DATASET RECORDS:
────────────────────────────────────────
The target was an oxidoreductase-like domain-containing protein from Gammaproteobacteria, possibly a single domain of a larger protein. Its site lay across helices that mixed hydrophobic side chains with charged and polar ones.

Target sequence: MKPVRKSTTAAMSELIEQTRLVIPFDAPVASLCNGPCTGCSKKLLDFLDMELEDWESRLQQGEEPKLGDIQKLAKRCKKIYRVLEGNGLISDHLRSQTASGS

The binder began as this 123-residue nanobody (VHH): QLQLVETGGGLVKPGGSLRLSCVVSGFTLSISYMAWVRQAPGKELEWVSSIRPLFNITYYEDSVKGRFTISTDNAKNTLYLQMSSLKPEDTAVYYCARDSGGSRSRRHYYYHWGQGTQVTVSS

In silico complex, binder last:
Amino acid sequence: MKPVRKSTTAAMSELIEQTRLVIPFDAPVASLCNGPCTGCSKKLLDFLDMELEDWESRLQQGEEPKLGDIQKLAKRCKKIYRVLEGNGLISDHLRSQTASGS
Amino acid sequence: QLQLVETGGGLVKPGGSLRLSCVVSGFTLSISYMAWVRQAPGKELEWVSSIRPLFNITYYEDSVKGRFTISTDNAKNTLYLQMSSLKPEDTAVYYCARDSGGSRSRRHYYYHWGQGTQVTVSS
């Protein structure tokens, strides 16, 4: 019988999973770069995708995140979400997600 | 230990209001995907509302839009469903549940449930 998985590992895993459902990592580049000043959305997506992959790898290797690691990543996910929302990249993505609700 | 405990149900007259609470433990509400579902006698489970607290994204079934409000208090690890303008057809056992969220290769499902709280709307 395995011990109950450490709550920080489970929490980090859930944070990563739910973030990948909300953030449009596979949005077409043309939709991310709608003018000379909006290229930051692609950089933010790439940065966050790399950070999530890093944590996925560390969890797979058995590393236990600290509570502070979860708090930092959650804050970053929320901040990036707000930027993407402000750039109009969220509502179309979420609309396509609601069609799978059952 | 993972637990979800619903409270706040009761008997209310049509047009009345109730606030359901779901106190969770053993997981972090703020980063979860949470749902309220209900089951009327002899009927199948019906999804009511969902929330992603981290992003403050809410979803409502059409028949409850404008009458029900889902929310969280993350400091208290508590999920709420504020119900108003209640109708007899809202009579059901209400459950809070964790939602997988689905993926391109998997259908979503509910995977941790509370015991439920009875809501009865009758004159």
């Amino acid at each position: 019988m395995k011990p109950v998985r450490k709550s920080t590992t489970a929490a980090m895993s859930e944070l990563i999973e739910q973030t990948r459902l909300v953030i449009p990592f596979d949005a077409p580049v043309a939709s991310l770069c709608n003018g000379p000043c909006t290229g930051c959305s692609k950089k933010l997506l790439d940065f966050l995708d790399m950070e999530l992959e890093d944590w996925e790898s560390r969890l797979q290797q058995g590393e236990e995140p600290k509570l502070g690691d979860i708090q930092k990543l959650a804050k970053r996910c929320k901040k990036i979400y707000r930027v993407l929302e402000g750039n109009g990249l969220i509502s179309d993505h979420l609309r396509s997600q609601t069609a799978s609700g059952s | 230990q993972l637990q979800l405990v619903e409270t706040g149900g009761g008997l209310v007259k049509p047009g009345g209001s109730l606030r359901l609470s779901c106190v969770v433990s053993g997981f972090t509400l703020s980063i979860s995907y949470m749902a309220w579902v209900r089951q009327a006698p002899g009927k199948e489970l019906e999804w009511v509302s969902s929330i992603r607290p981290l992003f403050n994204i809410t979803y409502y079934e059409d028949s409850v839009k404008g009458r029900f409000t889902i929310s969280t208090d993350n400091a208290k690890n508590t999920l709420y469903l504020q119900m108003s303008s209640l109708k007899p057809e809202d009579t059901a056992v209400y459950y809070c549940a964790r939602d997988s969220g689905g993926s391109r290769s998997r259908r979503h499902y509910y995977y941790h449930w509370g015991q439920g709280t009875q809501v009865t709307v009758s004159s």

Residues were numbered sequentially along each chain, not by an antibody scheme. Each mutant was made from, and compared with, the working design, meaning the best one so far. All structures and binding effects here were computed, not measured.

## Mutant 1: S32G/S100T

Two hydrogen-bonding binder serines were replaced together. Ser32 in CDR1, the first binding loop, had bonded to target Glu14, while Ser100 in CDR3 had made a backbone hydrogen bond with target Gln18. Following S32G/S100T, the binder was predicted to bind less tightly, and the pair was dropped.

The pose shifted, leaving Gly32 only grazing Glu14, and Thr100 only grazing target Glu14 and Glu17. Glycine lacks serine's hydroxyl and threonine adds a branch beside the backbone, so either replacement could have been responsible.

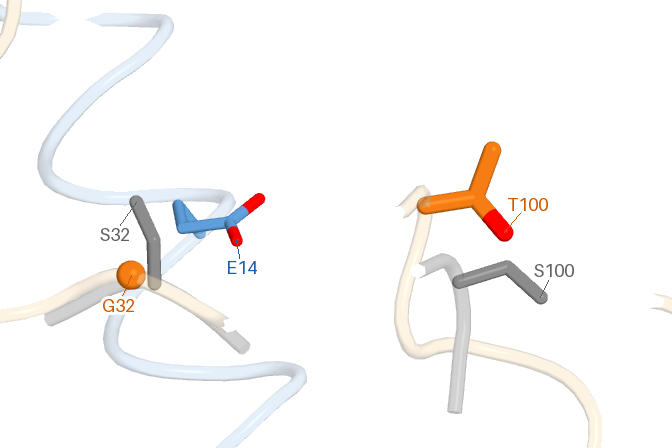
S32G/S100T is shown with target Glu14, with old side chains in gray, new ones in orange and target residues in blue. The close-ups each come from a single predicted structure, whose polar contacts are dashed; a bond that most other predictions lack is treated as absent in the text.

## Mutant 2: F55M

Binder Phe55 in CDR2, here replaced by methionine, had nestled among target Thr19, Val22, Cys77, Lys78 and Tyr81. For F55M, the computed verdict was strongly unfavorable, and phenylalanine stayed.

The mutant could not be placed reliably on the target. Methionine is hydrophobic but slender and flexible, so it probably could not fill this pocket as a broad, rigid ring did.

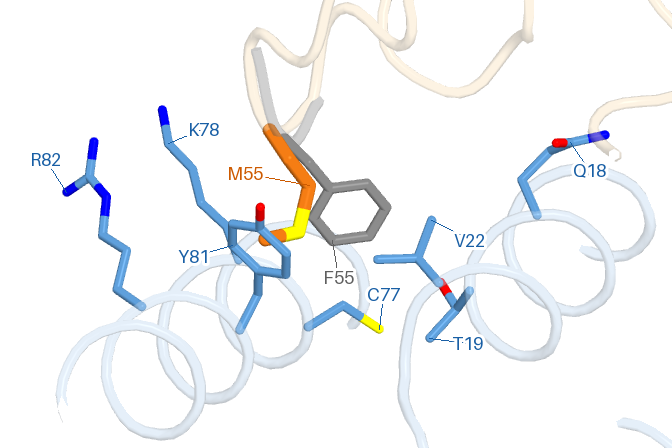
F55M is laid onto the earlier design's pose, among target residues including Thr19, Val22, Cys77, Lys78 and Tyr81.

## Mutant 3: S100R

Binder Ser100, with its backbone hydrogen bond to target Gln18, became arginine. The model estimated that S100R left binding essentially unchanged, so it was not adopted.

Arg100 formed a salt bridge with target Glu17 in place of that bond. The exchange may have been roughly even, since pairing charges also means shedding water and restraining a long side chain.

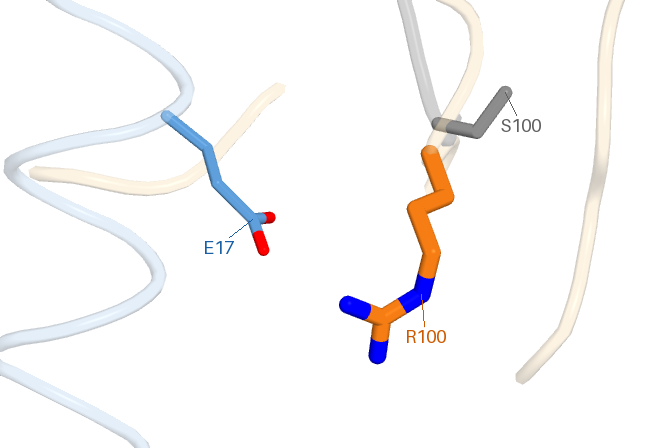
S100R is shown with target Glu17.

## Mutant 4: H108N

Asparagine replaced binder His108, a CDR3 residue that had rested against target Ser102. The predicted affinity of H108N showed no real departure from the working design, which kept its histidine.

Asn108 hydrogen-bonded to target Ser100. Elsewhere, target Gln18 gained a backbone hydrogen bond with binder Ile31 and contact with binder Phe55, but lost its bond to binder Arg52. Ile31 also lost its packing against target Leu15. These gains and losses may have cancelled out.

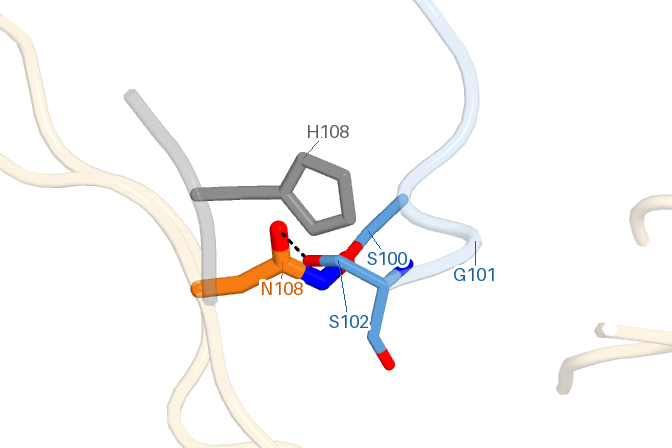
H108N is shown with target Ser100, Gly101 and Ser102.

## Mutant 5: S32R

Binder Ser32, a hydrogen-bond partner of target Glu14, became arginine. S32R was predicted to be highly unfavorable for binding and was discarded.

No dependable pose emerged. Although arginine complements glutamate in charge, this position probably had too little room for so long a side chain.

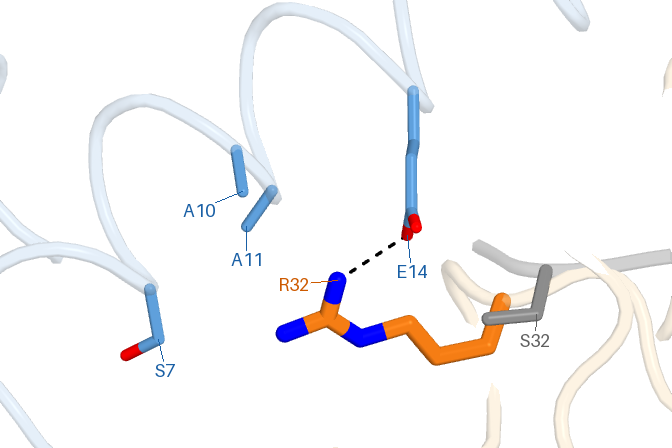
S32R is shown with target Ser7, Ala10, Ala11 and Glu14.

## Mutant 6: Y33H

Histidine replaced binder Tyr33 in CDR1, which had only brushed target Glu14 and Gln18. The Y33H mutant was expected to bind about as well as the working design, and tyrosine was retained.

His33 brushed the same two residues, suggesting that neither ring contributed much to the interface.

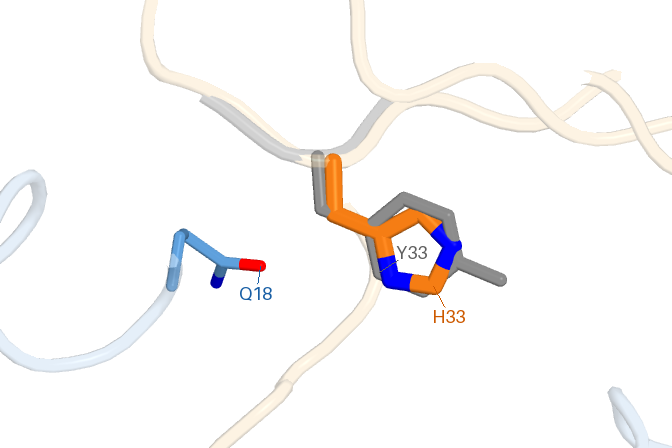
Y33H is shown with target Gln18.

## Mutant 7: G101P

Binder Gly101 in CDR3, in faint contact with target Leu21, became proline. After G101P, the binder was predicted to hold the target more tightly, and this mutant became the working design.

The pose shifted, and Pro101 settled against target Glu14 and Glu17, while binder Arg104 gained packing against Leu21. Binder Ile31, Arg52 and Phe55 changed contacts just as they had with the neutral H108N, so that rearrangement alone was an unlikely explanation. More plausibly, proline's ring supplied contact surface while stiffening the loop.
────────────────────────────────────────
ASSIGNMENT: Return, exactly and without extra lines, everything from the line with "Binder Ser32, a" through the last line of the material above, both included. Pictures must be dropped.

TASK SOLUTION:
Binder Ser32, a hydrogen-bond partner of target Glu14, became arginine. S32R was predicted to be highly unfavorable for binding and was discarded.

No dependable pose emerged. Although arginine complements glutamate in charge, this position probably had too little room for so long a side chain.

S32R is shown with target Ser7, Ala10, Ala11 and Glu14.

## Mutant 6: Y33H

Histidine replaced binder Tyr33 in CDR1, which had only brushed target Glu14 and Gln18. The Y33H mutant was expected to bind about as well as the working design, and tyrosine was retained.

His33 brushed the same two residues, suggesting that neither ring contributed much to the interface.

Y33H is shown with target Gln18.

## Mutant 7: G101P

Binder Gly101 in CDR3, in faint contact with target Leu21, became proline. After G101P, the binder was predicted to hold the target more tightly, and this mutant became the working design.

The pose shifted, and Pro101 settled against target Glu14 and Glu17, while binder Arg104 gained packing against Leu21. Binder Ile31, Arg52 and Phe55 changed contacts just as they had with the neutral H108N, so that rearrangement alone was an unlikely explanation. More plausibly, proline's ring supplied contact surface while stiffening the loop.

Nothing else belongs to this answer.